You don't get lead time, you don't get order quantity, you don't get on-time delivery and you don't get quality. You get purchase price reduction.
    You get what you deserve."

 --  Marty Thomas,
SVP Operations & Engineering
Services, Rockwell Automation

Such was the comment by a speaker at the 2014 IndustryWeek Best Plants Conference last month that jolted me. It confirmed for me that it is time to bring to the fore an issue that's lurked for some time in the back of my mind: Has our focus on financial metrics held back manufacturing's business success?

The idea that financial decisions can have (and have had) a negative impact on a manufacturing business isn't new, but it hasn't garnered the attention it deserves. Now -- and maybe it's just because I've started paying closer attention -- I'm starting to hear and read more about the role of finance in manufacturing strategy. And it's not positive.
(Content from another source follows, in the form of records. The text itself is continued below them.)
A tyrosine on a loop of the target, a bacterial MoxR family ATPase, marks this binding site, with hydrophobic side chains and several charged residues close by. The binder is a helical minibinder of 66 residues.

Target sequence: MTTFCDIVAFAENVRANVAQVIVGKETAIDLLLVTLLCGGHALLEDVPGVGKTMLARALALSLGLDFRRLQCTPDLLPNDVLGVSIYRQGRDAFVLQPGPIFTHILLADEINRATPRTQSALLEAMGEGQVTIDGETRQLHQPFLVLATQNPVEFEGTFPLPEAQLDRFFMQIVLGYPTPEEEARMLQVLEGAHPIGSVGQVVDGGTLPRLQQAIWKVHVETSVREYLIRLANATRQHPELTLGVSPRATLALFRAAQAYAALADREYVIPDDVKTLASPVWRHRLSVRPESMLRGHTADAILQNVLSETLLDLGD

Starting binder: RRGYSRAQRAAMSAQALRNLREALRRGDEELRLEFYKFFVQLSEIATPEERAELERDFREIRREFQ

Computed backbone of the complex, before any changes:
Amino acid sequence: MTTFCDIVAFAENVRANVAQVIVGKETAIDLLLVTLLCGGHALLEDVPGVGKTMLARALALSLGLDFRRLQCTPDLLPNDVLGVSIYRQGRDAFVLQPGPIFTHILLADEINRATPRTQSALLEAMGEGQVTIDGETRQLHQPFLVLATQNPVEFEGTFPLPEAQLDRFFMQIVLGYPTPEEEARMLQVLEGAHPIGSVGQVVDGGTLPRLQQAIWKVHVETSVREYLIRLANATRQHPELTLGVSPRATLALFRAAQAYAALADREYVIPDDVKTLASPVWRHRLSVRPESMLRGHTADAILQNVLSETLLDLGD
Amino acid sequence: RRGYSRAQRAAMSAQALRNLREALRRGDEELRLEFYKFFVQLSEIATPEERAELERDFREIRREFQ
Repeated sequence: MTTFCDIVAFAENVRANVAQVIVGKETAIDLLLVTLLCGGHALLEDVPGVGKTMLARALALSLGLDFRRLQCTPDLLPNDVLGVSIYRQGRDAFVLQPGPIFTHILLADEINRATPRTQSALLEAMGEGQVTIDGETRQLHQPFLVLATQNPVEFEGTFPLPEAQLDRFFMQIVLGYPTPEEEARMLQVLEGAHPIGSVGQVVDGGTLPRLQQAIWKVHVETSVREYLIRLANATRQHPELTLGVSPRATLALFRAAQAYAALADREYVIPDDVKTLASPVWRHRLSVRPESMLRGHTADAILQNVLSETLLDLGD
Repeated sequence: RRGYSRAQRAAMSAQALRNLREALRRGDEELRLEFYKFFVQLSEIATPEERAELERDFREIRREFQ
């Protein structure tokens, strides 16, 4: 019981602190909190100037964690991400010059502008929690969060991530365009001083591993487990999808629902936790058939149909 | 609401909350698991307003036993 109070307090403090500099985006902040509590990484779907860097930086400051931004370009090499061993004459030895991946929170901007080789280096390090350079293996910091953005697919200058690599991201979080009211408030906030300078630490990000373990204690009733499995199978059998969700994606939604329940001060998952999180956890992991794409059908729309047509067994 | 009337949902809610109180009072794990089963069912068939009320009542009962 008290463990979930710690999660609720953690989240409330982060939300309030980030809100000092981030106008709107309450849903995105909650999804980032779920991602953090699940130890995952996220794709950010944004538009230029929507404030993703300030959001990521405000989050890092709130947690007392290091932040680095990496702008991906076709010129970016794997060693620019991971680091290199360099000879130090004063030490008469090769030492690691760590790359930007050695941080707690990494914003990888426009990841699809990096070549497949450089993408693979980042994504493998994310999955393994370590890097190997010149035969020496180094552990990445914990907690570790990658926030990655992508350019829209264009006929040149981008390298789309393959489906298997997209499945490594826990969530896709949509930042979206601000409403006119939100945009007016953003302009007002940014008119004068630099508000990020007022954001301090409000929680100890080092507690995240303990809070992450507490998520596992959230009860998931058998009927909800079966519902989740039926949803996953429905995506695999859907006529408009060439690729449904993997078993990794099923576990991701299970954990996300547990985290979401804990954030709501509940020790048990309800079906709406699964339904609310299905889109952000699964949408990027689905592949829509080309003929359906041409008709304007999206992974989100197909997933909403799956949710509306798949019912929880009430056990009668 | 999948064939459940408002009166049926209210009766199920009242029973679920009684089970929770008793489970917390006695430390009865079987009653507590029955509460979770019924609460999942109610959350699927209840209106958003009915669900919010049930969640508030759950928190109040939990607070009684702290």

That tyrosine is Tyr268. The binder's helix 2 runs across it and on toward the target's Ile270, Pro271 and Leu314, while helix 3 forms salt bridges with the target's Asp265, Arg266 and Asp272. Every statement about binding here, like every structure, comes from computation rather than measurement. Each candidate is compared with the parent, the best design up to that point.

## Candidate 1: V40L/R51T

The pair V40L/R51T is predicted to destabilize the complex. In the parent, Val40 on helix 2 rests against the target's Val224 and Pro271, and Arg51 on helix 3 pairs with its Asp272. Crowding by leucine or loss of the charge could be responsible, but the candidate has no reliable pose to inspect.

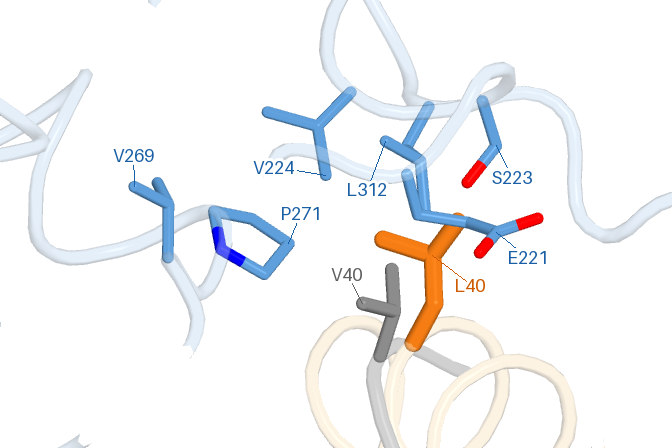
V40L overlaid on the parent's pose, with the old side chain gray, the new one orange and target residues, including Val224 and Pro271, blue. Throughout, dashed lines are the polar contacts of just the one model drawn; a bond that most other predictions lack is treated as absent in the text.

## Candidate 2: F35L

Most recently, Suzanne Berger, an MIT professor and co-chair of the MIT Production in the Innovation Economy project, penned a no-holds-barred indictment, "How Finance Gutted Manufacturing." Published in the March/April issue of the Boston Review and online, she cites shareholders' forced break-up of Timken Co. into two separate companies as an example in which short-term financial concerns trumped long-term technology and product development considerations.

A little earlier, in February, Michael Sekora, director of the Reagan administration's Socrates Project and head of Operation U.S. Forward, published a commentary in Forbes.com with a similar message: "The disease killing America's economic health is financial-based planning, and one of the symptoms of this ongoing disease is the loss of the U.S. manufacturing base." He calls for a return to technology-based planning, which focuses on "the effective acquisition and utilization of technology," and away from financial-based planning, based on the "effective acquisition and utilization of funds." Through the years, in this column and other venues, we've identified several obstacles that keep U.S. manufacturing from achieving its full potential as the nation's economic engine. Together, these three leaders' assertions -- Thomas at an operational level, Berger from a company point of view, and Sekora from a public policy perspective -- make a strong case that allowing financial considerations to exclusively drive strategy can be detrimental to the long-term success of a manufacturing business and, in turn, the strength of our nation's economy. I think it's time we add it to the list. I hope you agree.